"""

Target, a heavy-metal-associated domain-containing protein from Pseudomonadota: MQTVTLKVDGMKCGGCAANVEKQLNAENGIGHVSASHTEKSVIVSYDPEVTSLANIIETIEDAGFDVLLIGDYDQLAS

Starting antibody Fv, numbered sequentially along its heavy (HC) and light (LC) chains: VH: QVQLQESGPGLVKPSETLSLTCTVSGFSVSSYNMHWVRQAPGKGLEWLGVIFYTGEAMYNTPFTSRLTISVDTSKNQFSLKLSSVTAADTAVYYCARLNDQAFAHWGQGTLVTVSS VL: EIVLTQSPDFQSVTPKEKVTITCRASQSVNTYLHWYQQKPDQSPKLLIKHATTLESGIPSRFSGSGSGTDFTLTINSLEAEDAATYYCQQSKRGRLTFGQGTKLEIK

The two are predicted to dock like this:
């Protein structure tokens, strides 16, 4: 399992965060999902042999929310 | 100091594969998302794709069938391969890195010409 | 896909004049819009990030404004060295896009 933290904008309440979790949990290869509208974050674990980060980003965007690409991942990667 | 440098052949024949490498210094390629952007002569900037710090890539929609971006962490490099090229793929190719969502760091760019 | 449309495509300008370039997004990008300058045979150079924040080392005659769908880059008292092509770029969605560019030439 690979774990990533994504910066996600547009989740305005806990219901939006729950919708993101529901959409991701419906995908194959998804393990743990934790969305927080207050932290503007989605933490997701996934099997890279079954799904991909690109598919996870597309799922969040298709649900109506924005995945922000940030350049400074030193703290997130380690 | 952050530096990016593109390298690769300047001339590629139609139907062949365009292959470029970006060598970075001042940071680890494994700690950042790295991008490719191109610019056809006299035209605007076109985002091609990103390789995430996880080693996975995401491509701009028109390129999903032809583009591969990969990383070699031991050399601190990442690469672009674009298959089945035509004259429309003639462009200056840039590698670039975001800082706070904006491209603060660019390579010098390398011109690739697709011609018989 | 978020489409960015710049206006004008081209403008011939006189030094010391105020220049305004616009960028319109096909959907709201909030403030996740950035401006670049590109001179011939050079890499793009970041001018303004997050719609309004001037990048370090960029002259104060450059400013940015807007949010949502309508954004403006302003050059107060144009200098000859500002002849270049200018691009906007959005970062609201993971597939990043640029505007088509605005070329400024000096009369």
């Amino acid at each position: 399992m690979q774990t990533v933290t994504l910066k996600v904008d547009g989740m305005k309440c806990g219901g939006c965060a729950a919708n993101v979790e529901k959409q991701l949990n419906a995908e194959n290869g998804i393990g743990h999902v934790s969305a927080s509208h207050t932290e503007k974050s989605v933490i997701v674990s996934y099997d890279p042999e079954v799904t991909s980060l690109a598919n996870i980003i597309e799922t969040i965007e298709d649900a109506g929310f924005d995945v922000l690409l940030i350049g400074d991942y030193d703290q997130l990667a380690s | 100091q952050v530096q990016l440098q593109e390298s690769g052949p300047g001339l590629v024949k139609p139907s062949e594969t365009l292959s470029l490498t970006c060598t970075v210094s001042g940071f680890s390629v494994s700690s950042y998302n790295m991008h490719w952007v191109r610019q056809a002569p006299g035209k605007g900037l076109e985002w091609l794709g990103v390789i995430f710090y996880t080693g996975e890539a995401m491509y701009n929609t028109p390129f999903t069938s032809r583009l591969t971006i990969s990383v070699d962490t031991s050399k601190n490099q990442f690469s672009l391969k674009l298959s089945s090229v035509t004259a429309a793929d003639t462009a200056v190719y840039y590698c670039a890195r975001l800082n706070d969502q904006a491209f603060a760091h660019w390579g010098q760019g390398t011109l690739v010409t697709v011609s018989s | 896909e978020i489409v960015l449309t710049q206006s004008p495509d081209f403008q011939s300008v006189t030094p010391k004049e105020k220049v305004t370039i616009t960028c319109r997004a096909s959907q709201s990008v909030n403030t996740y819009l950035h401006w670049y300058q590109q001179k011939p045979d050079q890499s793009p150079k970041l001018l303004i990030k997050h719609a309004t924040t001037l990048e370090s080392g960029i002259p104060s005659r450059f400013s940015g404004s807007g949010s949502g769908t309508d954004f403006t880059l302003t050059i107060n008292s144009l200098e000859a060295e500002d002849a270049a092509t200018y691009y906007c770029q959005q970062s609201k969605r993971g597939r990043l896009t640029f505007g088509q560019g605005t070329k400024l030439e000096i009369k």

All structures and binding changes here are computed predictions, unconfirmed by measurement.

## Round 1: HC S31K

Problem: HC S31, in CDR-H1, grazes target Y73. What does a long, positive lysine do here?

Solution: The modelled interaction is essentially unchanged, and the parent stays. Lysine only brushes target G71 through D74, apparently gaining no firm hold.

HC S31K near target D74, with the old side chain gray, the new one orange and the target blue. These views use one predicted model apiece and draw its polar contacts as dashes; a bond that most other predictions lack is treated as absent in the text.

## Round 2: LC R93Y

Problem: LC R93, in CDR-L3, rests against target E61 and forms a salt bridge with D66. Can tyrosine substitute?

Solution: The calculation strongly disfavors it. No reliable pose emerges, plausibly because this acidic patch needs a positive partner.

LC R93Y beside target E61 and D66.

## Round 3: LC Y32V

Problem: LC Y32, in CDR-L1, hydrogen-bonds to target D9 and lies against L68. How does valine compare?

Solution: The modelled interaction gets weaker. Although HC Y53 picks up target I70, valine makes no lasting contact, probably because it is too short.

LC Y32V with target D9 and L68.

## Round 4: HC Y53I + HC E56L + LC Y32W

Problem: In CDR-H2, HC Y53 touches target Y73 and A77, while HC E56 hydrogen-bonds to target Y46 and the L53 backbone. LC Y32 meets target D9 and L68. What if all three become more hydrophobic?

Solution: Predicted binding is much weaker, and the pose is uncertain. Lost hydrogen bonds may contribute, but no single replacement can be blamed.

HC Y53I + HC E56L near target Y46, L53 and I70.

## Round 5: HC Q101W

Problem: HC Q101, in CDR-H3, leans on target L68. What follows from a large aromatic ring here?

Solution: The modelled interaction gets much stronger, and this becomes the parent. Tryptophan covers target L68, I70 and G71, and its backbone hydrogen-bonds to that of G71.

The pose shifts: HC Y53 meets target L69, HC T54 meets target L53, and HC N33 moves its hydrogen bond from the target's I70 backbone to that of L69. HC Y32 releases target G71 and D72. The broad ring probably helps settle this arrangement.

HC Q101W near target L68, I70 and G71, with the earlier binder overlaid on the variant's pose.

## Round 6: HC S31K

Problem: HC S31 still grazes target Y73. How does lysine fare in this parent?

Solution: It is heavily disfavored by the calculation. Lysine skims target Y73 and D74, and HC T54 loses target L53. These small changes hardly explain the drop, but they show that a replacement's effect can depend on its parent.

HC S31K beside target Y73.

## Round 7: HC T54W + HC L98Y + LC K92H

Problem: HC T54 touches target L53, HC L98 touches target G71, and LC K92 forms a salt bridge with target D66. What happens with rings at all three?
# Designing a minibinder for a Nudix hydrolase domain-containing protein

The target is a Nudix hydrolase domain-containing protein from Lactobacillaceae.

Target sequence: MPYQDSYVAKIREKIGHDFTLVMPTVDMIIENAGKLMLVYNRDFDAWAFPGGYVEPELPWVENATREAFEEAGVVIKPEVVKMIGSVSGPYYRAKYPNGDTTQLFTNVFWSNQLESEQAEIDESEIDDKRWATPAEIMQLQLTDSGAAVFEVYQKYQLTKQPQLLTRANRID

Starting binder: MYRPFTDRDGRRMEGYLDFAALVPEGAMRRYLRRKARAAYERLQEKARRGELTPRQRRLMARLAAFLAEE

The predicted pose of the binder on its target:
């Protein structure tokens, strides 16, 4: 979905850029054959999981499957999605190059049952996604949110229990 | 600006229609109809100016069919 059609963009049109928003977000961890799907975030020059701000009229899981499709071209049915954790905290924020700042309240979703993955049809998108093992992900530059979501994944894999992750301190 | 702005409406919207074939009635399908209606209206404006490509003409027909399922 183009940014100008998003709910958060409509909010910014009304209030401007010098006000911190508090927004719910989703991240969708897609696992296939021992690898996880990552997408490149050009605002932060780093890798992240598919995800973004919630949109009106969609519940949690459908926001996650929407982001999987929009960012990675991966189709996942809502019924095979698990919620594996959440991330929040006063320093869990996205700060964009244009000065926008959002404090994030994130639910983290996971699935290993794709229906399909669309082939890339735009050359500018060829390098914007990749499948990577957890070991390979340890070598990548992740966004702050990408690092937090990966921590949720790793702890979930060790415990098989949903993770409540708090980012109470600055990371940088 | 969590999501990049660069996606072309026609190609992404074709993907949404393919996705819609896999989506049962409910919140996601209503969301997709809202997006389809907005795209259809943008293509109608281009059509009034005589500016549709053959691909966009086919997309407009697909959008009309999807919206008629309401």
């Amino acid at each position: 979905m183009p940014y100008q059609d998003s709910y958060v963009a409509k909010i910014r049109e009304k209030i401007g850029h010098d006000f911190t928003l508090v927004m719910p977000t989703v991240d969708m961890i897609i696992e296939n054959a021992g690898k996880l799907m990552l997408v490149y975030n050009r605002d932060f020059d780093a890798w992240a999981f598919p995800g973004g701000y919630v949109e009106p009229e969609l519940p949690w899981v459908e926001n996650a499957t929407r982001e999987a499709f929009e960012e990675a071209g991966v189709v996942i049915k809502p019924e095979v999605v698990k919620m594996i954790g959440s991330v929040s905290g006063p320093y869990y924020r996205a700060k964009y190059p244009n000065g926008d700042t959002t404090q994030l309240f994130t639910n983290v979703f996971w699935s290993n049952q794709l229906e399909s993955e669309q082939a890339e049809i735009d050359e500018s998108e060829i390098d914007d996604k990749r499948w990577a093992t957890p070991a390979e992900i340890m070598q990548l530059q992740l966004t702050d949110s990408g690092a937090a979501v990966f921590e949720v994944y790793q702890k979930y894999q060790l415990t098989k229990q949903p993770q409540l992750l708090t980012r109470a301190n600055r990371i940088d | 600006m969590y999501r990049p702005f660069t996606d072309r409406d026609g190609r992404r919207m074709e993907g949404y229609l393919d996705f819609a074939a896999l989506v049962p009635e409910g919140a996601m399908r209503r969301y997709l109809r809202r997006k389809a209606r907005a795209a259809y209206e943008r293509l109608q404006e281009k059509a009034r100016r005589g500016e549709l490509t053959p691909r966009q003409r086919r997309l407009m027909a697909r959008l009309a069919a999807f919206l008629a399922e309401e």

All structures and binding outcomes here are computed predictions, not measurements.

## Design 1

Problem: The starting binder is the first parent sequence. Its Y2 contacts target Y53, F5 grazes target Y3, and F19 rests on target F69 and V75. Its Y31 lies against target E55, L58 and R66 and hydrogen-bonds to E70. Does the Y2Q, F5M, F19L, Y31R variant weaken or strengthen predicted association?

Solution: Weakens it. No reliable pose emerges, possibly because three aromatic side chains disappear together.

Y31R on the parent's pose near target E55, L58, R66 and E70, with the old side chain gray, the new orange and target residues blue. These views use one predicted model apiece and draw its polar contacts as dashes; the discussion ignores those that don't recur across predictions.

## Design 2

"""

* WHAT YOU ARE ASKED TO DO
Among the records above, extract exactly the lines from the line with "## Round 1: HC S31K" to the line with "Solution: The modelled interaction is", both lines included, and leave out the rest.

* REPLY
## Round 1: HC S31K

Problem: HC S31, in CDR-H1, grazes target Y73. What does a long, positive lysine do here?

Solution: The modelled interaction is essentially unchanged, and the parent stays. Lysine only brushes target G71 through D74, apparently gaining no firm hold.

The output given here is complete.